Minnesota North College – Rainy River
- Type: Public community college
- Active: 1967–Rainy River Community College
- Parent institution: Minnesota State Colleges and Universities System
- Students: 350
- Location: International Falls, Minnesota, U.S. 48°35′39″N 93°25′39″W﻿ / ﻿48.5943°N 93.4276°W
- Colors: Red, white, black
- Nickname: Voyageurs
- Sporting affiliations: NJCAA, MCAC, ACHA
- Website: minnesotanorth.edu

= Minnesota North College – Rainy River =

College in Minnesota, United States

Minnesota North College – Rainy River, previously Rainy River Community College, is a public community college in International Falls, Minnesota. In 2022, the board of trustees of the Minnesota State Colleges and Universities merged the college with several others into a single institution called Minnesota North College.

==Academics==
The campus offers the Associate in Arts degree, Associate in Science degree, and certificate programs. It also provides several programs shared with other colleges.

==Athletics==
As part of Minnesota North College, a member of the Minnesota College Athletic Conference (MCAC) National Junior College Athletic Association (NJCAA), Voyageur Athletics include baseball, softball, men's basketball, women's basketball, and volleyball.

The Rainy River men's basketball team earned their first regional title since 1991 and a trip to the NJCAA DIII tournament in 2024 by edging Riverland Community College.

While the school was forced to cut its programs, Rainy River has a storied history in the sport of ice hockey.

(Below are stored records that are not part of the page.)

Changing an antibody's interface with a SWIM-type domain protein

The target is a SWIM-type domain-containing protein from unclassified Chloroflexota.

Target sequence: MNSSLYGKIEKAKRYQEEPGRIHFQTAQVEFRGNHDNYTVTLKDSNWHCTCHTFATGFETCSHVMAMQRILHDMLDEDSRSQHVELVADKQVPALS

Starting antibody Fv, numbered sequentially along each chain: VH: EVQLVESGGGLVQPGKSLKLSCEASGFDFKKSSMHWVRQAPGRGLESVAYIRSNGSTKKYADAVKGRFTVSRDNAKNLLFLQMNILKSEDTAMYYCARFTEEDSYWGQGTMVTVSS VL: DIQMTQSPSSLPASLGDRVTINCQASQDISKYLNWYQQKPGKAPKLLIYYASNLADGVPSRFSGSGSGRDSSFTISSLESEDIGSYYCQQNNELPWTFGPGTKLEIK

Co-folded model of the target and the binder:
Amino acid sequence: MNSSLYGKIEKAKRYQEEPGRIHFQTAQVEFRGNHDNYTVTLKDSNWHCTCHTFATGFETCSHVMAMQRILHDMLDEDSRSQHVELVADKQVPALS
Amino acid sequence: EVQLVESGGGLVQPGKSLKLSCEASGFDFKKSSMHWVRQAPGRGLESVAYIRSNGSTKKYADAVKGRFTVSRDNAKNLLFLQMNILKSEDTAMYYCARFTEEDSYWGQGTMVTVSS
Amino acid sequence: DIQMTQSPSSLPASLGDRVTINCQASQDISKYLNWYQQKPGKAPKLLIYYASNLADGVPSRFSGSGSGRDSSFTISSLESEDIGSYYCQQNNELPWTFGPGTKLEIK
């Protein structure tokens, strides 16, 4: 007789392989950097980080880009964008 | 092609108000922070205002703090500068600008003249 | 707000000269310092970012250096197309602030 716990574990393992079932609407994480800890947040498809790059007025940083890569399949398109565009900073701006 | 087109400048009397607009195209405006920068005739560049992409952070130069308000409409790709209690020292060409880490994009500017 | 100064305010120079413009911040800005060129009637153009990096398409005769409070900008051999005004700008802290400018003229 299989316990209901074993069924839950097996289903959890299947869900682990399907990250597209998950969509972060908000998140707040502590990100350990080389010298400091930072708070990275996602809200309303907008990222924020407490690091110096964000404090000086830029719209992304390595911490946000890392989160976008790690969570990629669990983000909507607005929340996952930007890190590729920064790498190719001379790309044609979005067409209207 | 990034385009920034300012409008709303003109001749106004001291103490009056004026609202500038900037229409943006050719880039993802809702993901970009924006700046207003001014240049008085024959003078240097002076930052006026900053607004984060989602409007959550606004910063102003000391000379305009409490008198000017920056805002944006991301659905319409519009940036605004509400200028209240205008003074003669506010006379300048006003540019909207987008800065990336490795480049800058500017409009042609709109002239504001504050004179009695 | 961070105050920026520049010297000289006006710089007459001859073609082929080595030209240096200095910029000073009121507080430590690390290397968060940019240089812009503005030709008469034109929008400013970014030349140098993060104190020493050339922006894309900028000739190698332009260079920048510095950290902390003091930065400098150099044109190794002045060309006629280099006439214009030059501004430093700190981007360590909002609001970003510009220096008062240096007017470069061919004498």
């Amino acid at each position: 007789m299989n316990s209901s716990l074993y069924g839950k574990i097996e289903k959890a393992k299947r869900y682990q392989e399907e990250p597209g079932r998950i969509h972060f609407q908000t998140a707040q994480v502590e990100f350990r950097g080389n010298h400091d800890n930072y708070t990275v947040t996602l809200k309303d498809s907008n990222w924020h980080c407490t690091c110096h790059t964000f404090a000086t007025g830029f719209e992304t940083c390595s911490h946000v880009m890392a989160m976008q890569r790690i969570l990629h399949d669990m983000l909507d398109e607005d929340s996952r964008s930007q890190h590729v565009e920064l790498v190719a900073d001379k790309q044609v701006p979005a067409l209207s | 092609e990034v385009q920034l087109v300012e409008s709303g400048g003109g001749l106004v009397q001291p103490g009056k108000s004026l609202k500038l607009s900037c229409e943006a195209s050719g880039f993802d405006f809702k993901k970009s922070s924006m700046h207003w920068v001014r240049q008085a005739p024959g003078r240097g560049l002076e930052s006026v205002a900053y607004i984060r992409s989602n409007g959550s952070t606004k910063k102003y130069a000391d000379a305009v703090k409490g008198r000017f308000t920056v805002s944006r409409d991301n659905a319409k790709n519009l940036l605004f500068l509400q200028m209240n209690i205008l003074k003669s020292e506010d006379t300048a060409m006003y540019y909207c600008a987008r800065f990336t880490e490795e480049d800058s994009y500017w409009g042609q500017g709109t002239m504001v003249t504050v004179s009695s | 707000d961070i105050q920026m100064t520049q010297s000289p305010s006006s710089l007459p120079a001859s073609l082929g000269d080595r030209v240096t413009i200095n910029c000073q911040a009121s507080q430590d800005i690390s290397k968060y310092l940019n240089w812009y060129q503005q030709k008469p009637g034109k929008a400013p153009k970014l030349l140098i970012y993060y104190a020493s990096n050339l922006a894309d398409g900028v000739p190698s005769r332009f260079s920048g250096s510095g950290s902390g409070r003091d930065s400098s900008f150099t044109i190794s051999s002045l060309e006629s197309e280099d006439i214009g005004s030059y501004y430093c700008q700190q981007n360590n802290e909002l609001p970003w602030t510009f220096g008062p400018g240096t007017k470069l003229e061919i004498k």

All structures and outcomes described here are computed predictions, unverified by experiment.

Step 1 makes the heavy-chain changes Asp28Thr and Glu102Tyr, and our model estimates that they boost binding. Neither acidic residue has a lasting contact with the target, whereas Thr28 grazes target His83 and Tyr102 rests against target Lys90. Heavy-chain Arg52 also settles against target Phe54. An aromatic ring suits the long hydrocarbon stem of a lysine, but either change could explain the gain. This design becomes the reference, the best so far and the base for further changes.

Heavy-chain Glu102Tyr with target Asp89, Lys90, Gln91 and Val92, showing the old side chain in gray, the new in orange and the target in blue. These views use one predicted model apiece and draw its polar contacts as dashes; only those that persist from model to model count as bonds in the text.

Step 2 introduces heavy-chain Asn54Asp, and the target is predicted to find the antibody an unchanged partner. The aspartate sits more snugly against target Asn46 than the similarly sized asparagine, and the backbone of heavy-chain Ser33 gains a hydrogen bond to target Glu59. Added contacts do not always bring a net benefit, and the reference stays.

The men's hockey team won two NJCAA national championships in 1977 and 1999. The women's team, meanwhile, won three American Collegiate Hockey Association national titles in 2008, 2009 and 2011.

==Student activities==
The campus offers an 18-hole disc golf course, a lighted cross country trail for skiing and hiking, and several water features including ponds, decks, and walkways. The campus has an active Phi Theta Kappa honor society and Student Senate. They also hold different events during the year including Awareness Week, and Diversity Week.

==Library==
The campus library has 20,000 books and an online public access catalog available 24 hours a day. There are 70 computers available on campus for general student use. There is a staffed computer lab providing training of computers, technology, software, and the Internet.